The first president to visit Jamaica in three decades, Obama arrived in Kingston yesterday evening and was met by Prime Minister Portia Simpson-Miller, U.S. Ambassador to Jamaica Luis Moreno and a dozen other dignitaries.
Obama promptly embraced the local color by making an unscheduled late night visit to the museum dedicated to the island’s most famous son.
On a tour of the house where the reggae legend lived until his death in 1981, Obama, looking relaxed in shirtsleeves, was shown a trophy room where Marley’s Grammys and platinum records were on display.
At the same time Marley’s hit song ‘One Love’ played over the loudspeaker.
The musician’s family transformed the rambling property into a museum complete with a well-equipped 80-seat theatre, a photographic gallery, and a gift shop selling T-shirts, posters and CDs and other Bob Marley memorabilia.
One of the rooms Obama explored held the late reggae star’s platinum records and a Grammy award.
“What a wonderful tour,” the president told museum guide Natasha Clark. “I still have all the albums.’”
Obama is in Jamaica to meet the 15-member Caribbean Community bloc.
The visit is part of an official Caribbean summit seeking to reassert U.S. leadership in the region at a time when oil-producing Venezuela’s economic clout may be receding, MailOnline said.
The Caribbean region collectively cheered when Obama was first elected president in 2008.
Calypso and reggae songs were written in his honor, the French Caribbean island of Martinique named a road after him, and Antigua’s highest mountain officially became ‘Mount Obama’ as the small country saluted him as a symbol of black achievement.
As the first U.S. president to visit Kingston since Ronald Reagan in 1982, Obama faces the challenge of convincing Caribbean island leaders that Washington is genuinely re-engaging after a long period of perceived neglect of its smaller, poorer neighbors.

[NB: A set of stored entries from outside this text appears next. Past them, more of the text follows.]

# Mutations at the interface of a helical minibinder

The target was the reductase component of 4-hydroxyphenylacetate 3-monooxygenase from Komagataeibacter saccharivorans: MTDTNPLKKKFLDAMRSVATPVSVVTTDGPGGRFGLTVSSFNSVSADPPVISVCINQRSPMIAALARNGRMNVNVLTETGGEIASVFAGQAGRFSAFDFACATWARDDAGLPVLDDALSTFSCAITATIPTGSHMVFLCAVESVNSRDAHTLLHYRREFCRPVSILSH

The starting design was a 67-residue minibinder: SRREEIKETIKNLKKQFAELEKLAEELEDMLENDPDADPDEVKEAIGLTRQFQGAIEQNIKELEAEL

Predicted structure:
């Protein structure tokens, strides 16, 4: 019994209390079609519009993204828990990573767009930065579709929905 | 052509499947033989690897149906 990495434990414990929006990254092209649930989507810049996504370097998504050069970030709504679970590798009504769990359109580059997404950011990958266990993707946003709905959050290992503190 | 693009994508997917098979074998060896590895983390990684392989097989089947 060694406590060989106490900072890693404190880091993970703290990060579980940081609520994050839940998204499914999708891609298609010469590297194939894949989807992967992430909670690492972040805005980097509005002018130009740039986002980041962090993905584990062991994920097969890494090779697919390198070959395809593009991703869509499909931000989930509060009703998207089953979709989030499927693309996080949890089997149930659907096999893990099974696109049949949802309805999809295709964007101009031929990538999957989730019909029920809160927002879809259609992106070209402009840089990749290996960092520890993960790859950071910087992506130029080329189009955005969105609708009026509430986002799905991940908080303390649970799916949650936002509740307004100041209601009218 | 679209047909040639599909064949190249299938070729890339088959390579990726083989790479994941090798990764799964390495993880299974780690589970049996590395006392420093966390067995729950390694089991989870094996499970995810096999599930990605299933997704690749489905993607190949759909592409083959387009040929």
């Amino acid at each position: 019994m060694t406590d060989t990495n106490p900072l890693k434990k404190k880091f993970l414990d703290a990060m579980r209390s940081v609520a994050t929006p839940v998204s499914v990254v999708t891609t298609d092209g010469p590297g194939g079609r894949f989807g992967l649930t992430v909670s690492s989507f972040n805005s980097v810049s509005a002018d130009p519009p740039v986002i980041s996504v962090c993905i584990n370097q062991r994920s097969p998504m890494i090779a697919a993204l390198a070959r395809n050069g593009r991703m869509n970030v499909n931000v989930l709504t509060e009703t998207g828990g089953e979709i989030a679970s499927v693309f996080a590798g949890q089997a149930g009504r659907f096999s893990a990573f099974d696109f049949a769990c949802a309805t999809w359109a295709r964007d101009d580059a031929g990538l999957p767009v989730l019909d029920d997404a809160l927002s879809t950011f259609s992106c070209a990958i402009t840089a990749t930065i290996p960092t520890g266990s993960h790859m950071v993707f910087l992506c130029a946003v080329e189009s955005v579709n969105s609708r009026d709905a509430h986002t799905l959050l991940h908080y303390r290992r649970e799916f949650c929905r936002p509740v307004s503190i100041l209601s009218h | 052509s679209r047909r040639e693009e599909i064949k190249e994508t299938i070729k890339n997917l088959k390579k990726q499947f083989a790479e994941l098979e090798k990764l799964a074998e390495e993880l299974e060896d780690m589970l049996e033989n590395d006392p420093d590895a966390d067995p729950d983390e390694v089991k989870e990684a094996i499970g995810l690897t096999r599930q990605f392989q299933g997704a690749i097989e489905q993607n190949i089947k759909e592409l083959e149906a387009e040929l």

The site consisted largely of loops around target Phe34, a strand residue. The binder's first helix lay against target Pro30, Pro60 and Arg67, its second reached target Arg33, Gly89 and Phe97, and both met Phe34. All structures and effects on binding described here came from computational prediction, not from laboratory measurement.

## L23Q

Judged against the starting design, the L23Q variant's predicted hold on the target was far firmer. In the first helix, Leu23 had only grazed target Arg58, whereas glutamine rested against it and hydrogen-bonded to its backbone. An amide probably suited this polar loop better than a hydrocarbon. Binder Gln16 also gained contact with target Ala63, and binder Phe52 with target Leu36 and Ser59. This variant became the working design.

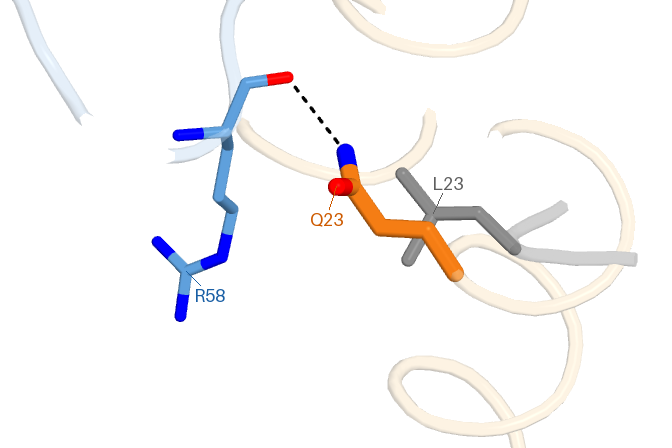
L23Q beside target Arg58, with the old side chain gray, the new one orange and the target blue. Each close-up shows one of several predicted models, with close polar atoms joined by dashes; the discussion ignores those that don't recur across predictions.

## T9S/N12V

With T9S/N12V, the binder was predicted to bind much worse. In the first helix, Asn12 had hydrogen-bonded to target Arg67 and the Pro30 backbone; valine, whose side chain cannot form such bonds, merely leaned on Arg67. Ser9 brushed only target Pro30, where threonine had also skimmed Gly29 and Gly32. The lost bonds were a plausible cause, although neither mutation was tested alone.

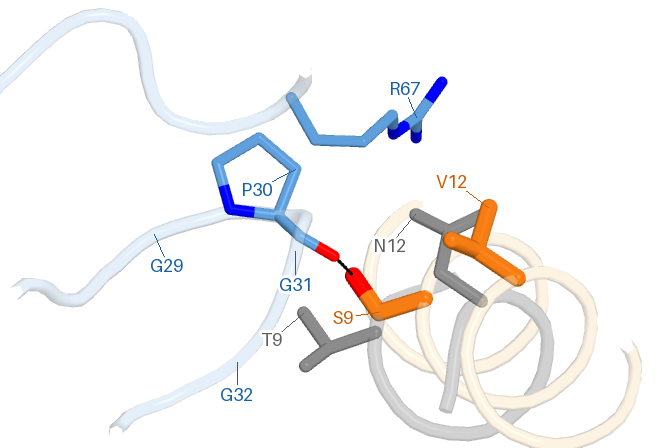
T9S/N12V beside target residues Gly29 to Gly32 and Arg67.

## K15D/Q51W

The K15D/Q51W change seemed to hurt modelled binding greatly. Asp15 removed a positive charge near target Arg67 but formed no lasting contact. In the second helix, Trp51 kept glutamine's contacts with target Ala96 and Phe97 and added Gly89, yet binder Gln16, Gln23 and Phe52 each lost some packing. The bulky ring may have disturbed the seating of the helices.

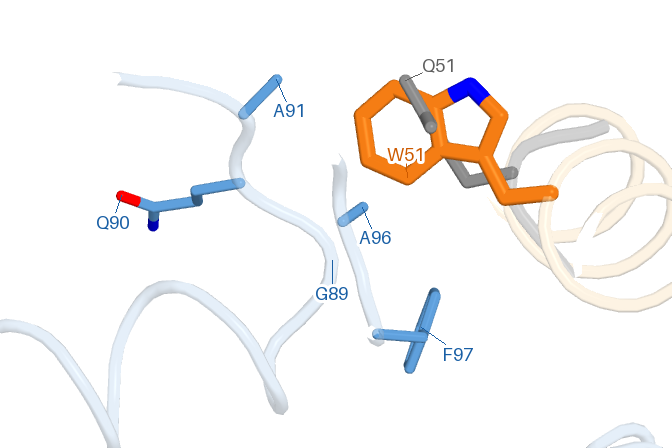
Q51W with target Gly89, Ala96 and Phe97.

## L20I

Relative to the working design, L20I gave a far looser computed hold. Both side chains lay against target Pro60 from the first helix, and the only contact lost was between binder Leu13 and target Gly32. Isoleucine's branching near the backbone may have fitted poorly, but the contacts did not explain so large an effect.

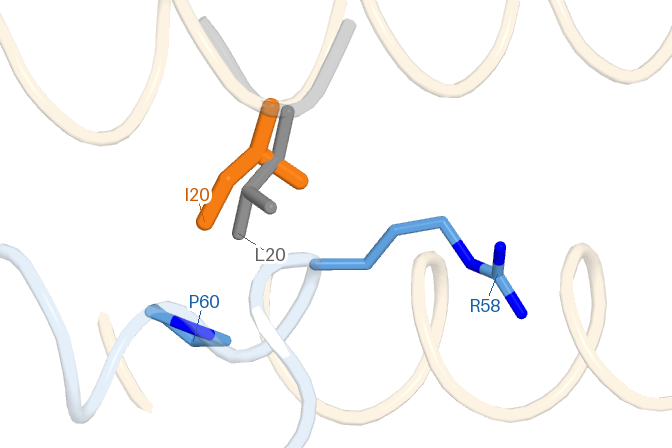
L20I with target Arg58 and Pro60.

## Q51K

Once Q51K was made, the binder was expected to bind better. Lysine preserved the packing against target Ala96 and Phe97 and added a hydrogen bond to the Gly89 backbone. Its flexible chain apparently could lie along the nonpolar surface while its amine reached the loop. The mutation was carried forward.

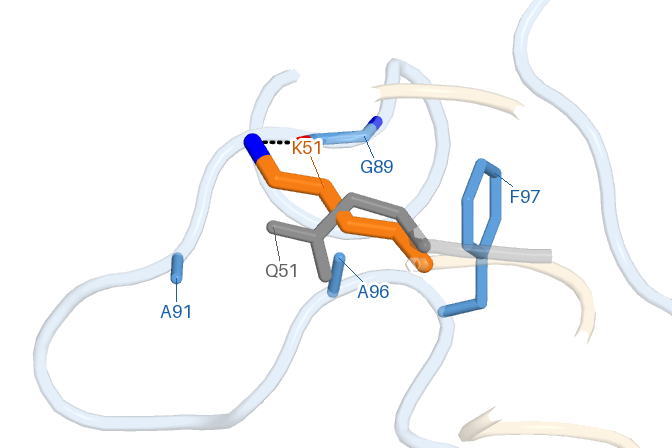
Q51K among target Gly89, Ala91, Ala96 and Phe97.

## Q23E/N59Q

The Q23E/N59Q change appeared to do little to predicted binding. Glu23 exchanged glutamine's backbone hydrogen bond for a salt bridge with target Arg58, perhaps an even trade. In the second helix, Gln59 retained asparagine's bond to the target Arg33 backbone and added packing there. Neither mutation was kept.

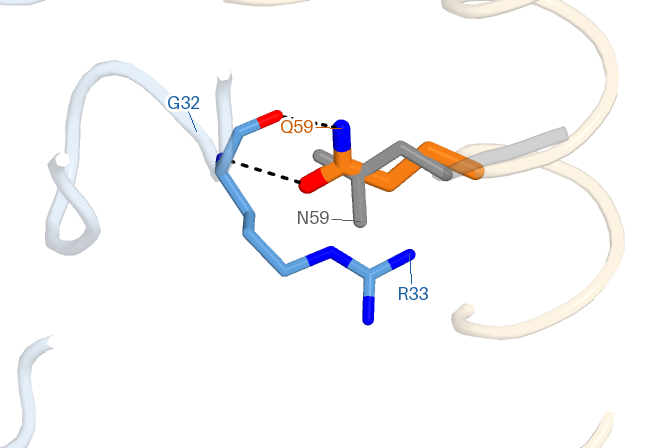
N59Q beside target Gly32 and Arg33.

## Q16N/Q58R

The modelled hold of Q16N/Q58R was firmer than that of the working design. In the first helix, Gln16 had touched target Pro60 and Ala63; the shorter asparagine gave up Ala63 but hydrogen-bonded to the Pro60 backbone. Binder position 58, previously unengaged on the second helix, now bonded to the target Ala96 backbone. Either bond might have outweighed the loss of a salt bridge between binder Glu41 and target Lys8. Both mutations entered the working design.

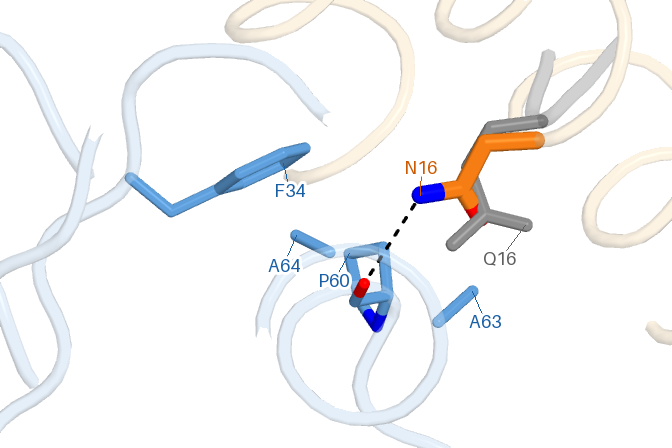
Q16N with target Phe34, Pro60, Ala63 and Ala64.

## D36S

The visit is expected to be dominated by discussions on energy, security and trade with the 15-member Caribbean Community, or Caricom.
Some analysts say a key reason why Washington is suddenly paying attention to the Caribbean Basin is that it wants to wean the islands off dependence on cut-rate Venezuelan oil that Caracas has long used to wield influence in the region. 
From Jamaica, Obama will travel to Panama to attend a Western Hemisphere summit, where Venezuelan President Nicolas Maduro has made clear he will confront Obama over new U.S. sanctions.
Obama will also cross paths at the Summit of the Americas with Cuban President Raul Castro for the first time since the two announced a historic opening between their countries in December.